Und ich muß gestehen, daß ich das Leben jetzt ebenso niedrig einschätzte. Es hatte nichts Schönes, nichts Göttliches mehr – hier gab es nur zwei feige Geschöpfe, die Stahl auf Stein wetzten, und eine Gruppe weiterer Geschöpfe, die zusahen. Die Hälfte von ihnen, davon bin ich überzeugt, wartete begierig, daß wir gegenseitig unser Blut vergossen. Es wäre ihnen eine Unterhaltung gewesen. Und ich glaube nicht, daß ein einziger sich dazwischen gelegt hätte, wenn es zu einem Kampf auf Leben und Tod zwischen uns beiden gekommen wäre.
Andererseits war das alles wiederum lächerlich und kindisch.

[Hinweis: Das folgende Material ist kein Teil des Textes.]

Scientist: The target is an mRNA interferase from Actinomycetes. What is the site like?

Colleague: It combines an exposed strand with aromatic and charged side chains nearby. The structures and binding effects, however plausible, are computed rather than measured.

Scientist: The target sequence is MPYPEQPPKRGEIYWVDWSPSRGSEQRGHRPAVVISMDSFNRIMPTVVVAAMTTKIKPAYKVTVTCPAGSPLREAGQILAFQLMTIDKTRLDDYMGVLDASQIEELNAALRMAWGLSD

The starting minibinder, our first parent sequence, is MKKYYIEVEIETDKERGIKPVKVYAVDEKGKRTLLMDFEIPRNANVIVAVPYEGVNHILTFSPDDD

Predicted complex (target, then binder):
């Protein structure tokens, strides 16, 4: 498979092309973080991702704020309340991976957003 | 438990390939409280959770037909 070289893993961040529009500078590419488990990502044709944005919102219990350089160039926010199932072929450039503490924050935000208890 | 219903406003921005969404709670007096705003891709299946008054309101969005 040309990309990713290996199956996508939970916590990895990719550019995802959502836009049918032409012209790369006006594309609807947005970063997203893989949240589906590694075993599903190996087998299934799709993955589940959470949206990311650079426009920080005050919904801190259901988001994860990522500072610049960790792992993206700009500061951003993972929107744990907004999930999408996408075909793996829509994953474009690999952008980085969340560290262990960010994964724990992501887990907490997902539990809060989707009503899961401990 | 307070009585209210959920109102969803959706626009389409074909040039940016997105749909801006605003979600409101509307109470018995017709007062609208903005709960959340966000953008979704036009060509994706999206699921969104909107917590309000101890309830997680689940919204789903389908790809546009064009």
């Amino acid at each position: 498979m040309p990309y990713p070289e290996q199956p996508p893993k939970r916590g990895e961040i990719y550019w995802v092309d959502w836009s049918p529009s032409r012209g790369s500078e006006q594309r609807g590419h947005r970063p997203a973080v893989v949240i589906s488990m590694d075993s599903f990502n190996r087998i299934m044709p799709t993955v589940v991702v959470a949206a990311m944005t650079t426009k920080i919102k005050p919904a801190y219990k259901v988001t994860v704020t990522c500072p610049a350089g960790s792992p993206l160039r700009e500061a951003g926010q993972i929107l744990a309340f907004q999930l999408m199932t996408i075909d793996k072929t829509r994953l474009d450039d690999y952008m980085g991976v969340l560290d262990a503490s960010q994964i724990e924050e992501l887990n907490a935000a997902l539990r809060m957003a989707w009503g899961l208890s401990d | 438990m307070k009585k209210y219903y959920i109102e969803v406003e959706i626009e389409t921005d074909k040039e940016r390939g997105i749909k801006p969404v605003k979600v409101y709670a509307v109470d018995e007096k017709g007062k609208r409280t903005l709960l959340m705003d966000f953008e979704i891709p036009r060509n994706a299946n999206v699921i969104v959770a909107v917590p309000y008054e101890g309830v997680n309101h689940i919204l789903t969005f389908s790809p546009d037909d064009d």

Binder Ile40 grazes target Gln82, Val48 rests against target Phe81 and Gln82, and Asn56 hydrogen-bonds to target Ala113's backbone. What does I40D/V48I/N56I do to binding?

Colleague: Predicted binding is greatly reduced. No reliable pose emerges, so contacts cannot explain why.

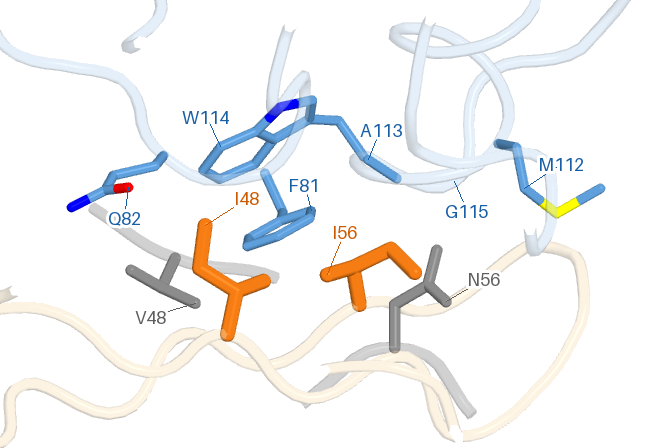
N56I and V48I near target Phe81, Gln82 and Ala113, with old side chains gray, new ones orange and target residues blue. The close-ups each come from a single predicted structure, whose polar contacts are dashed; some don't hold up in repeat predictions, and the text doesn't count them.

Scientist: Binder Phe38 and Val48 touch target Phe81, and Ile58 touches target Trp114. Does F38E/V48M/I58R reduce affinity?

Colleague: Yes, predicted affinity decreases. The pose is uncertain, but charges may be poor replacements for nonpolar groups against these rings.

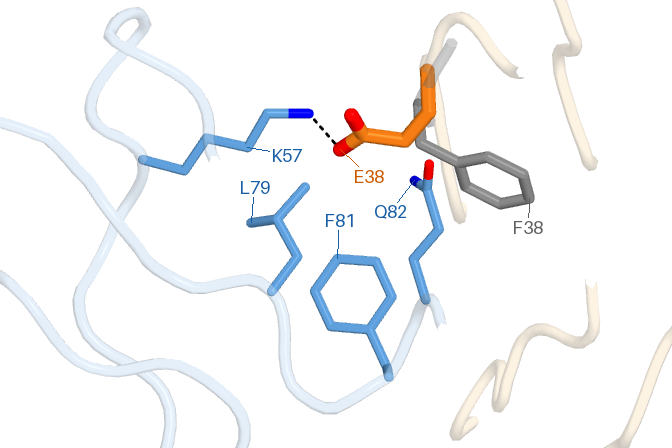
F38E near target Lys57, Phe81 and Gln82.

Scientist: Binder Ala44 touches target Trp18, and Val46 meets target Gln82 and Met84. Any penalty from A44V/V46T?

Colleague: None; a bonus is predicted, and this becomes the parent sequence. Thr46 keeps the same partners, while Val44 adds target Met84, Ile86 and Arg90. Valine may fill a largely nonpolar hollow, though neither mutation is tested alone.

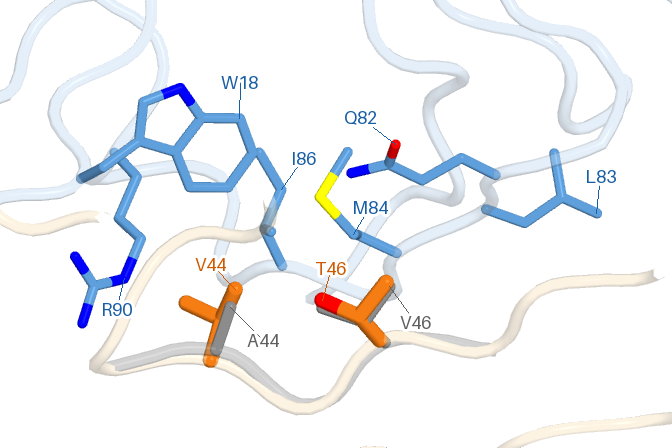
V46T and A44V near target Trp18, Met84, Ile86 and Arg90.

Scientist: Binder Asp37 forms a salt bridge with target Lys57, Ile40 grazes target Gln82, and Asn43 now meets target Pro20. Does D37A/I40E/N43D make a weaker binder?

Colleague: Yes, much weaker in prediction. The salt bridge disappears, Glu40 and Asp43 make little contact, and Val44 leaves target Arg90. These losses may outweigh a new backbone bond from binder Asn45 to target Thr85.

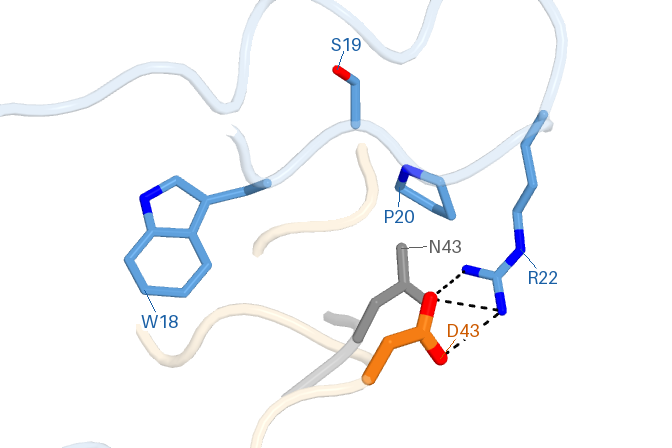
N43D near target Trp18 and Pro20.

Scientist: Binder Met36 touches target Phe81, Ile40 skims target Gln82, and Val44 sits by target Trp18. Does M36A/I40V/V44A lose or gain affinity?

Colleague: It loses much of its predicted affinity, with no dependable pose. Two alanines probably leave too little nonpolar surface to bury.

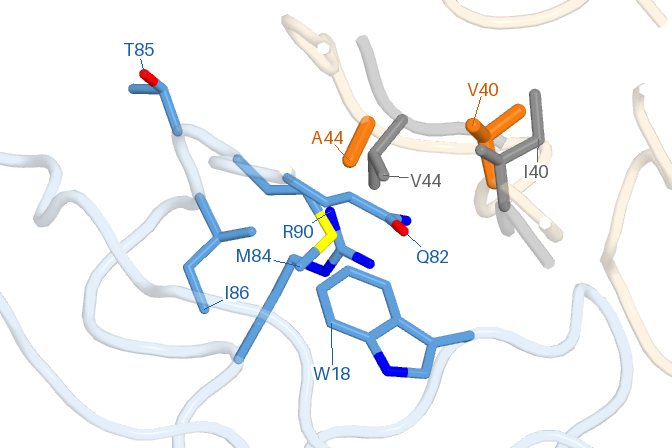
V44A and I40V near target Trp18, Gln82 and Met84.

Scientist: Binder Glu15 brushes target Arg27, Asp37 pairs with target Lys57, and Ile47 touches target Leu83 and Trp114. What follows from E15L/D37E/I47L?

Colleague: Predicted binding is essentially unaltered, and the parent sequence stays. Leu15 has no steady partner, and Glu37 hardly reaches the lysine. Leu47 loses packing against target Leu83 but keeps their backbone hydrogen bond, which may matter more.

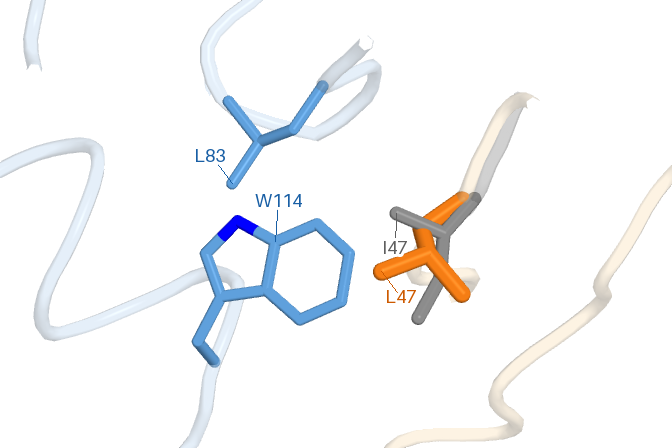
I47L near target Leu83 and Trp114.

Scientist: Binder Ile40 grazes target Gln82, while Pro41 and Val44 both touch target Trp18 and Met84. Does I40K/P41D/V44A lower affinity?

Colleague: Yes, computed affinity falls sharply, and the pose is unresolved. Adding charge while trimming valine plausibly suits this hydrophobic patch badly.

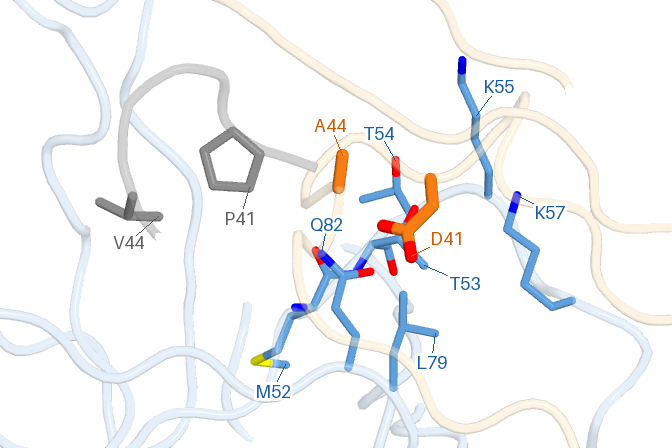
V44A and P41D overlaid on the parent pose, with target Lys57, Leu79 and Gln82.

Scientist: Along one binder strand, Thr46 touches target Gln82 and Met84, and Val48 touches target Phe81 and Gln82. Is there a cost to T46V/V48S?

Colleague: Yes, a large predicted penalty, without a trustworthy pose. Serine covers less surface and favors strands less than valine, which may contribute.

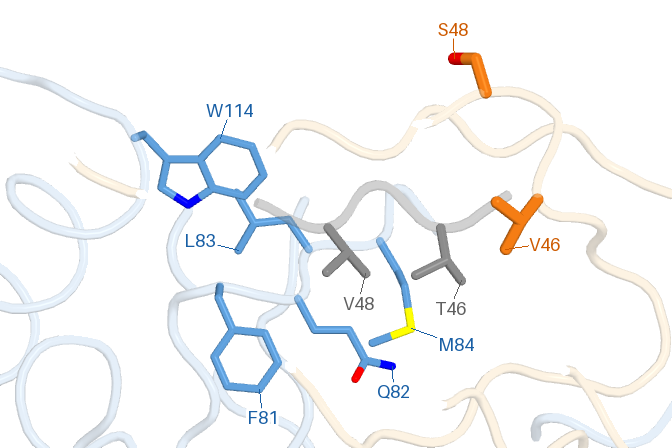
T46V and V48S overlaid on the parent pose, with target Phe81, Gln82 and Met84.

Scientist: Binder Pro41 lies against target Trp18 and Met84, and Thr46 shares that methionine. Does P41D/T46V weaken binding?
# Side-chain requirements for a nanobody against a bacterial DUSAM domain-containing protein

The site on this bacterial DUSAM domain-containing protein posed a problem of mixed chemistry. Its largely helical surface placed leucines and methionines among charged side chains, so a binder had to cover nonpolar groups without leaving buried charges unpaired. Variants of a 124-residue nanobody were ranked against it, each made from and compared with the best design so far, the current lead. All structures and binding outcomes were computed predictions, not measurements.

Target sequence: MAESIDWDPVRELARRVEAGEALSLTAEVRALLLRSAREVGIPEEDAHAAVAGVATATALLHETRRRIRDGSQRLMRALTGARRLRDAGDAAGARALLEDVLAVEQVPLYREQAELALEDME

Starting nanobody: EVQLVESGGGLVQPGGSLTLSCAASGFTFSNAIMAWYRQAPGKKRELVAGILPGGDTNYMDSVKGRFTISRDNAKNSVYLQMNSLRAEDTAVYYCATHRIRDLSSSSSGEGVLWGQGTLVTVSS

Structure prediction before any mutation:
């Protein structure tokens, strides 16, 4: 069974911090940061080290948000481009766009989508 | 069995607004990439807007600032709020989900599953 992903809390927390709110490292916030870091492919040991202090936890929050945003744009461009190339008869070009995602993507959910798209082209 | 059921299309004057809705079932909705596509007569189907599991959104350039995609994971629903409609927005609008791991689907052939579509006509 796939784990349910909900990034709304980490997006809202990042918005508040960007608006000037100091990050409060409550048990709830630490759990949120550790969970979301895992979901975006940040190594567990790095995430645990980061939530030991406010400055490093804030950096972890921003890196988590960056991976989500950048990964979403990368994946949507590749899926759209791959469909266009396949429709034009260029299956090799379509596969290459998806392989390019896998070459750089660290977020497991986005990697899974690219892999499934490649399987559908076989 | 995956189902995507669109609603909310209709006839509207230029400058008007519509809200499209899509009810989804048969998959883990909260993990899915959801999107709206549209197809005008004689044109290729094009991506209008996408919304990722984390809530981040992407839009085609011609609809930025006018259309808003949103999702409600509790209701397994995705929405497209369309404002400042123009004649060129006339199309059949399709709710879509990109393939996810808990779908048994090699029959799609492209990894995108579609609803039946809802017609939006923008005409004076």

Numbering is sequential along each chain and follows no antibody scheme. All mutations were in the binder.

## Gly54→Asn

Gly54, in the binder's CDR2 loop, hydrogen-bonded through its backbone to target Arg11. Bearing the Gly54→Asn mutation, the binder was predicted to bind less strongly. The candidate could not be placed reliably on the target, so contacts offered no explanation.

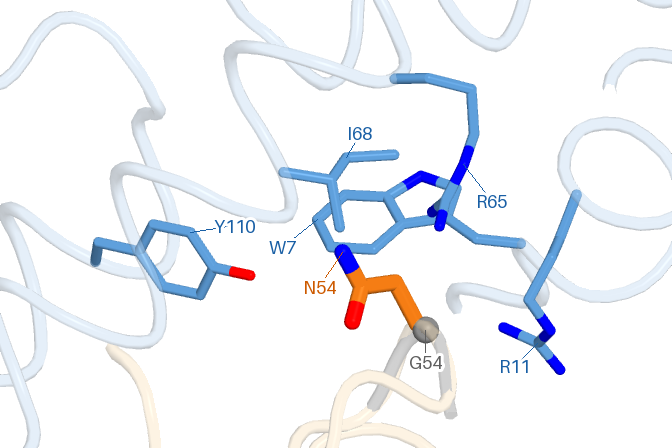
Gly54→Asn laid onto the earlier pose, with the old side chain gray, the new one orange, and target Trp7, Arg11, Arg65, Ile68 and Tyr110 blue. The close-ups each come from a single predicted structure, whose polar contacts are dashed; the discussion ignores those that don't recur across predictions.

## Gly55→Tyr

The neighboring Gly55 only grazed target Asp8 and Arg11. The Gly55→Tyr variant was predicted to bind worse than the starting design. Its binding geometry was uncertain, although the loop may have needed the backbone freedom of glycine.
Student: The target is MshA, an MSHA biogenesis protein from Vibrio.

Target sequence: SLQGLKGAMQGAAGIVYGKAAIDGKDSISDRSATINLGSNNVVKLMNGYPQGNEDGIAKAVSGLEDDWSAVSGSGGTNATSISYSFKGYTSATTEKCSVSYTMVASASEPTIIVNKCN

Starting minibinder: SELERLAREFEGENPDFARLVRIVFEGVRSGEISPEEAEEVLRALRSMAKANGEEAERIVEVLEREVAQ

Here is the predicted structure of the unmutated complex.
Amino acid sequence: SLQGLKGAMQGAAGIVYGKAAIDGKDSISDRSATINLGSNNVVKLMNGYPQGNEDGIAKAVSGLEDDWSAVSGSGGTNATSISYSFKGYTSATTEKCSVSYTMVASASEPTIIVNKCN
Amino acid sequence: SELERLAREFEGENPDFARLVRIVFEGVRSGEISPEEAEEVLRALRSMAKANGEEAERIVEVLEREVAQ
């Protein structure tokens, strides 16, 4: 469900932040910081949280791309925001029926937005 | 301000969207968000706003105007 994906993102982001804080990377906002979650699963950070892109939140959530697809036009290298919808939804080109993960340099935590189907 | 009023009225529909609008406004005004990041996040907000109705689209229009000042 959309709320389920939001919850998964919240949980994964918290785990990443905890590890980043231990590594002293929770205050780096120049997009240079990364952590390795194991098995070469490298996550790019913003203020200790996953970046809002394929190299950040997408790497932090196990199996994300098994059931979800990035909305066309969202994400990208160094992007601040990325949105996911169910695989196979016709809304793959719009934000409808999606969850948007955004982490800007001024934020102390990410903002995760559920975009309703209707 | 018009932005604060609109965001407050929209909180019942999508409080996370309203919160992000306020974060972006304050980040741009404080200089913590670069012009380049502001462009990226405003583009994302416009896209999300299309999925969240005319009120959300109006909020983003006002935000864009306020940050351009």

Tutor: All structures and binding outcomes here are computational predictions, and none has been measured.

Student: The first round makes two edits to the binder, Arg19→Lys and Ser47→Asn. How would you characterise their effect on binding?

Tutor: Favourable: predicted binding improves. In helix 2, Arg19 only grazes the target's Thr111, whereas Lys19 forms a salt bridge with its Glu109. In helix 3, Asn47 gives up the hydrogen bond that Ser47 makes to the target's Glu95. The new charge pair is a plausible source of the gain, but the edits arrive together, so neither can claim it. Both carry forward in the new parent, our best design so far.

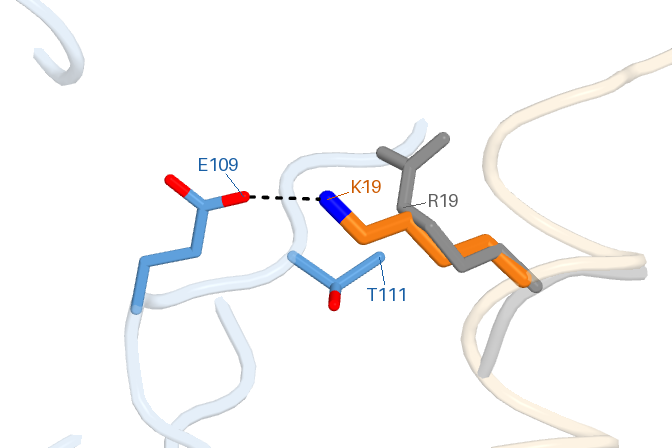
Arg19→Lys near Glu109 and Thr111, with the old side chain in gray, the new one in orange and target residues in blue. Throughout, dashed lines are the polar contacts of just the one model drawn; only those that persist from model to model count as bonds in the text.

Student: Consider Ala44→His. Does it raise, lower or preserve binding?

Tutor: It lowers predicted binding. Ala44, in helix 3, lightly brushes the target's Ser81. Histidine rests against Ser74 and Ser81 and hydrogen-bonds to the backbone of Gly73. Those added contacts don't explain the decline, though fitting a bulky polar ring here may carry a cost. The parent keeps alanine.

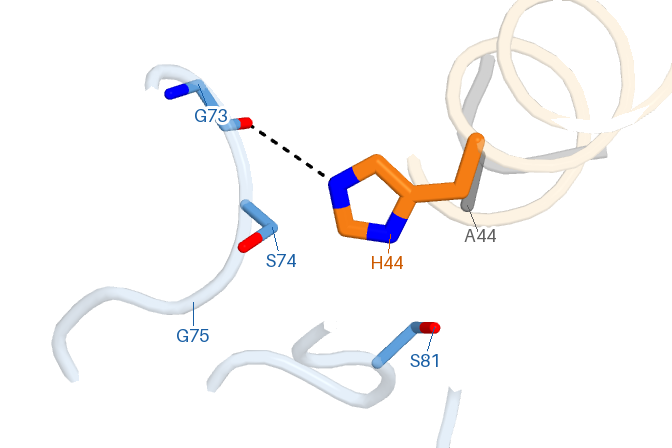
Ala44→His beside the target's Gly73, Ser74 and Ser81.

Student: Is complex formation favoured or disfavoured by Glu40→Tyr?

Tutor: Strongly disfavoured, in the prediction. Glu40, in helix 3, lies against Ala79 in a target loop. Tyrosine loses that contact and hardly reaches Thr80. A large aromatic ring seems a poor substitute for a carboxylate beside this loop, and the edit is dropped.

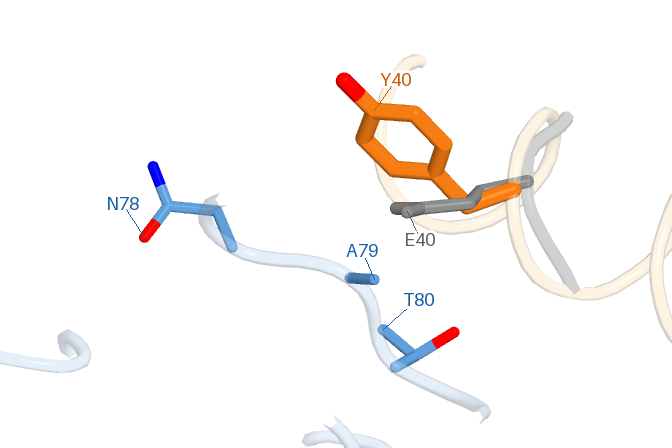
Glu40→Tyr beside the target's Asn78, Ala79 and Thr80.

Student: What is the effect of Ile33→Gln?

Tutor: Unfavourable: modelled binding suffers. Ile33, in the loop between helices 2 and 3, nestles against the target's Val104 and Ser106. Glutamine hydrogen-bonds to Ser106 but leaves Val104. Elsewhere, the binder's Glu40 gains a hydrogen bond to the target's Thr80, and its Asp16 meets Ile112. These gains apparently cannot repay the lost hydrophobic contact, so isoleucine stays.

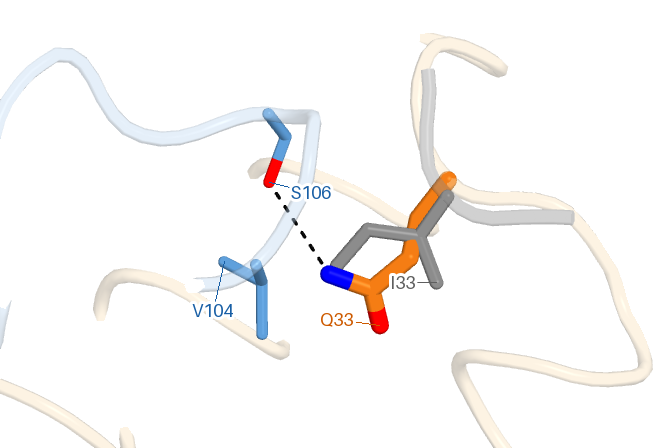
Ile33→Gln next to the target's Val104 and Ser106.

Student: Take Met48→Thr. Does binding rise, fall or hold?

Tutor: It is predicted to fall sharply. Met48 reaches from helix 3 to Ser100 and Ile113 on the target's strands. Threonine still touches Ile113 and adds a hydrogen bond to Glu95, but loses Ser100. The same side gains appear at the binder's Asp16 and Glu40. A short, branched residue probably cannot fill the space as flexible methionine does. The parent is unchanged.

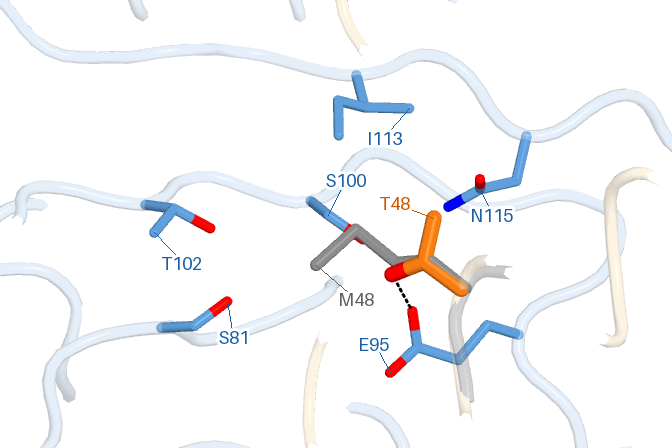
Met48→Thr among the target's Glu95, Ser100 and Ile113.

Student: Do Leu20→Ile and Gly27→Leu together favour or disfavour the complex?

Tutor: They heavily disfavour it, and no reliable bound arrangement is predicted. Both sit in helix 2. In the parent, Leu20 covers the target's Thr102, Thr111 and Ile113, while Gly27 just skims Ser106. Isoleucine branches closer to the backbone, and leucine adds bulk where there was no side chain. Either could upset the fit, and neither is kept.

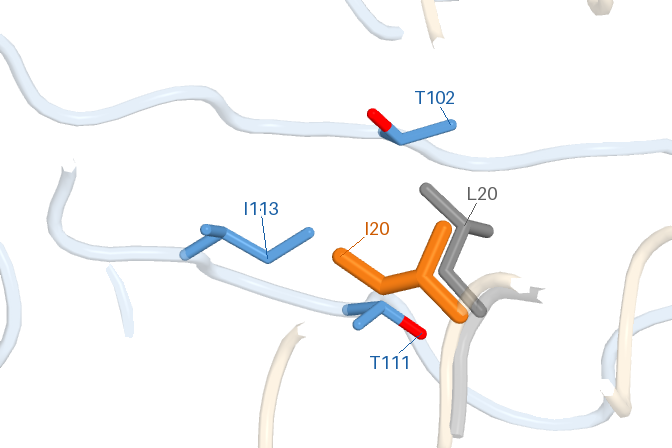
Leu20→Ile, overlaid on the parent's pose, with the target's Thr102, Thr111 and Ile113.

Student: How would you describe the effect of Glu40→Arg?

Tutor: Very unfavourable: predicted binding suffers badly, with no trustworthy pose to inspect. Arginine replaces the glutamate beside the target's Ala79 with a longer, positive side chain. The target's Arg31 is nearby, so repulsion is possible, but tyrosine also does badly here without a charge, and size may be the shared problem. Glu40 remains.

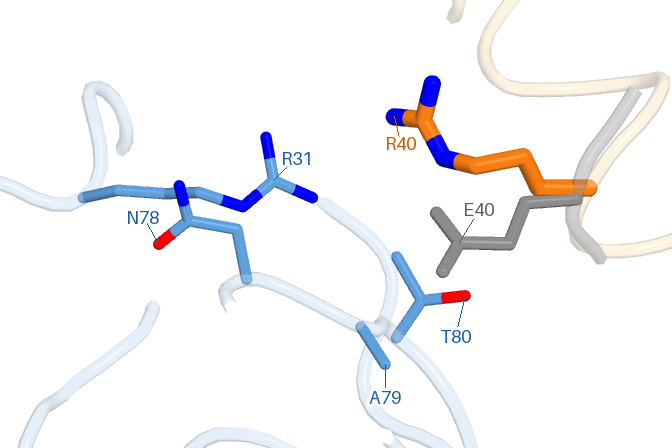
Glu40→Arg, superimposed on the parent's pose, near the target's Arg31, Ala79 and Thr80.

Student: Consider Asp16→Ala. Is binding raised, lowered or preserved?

Wetzen, wetzen, wetzen – Humphrey van Weyden in einer Schiffkombüse, im Begriff, ein Messer zu schärfen und es mit dem Daumen zu prüfen! Von allen Situationen die undenkbarste! Meine Angehörigen würden es nicht für möglich gehalten haben. Daß ich, Humphrey van Weyden, solcher Dinge fähig war, bedeutete eine Offenbarung für mich, und ich wußte nicht, ob ich stolz sein oder mich schämen sollte. Aber nichts geschah. Nach zwei Stunden legte Thomas Mugridge Messer und Stein fort und streckte mir die Hand entgegen.
„Was hat es für einen Sinn, sich den Viechern zur Schau zu stellen?“fragte er.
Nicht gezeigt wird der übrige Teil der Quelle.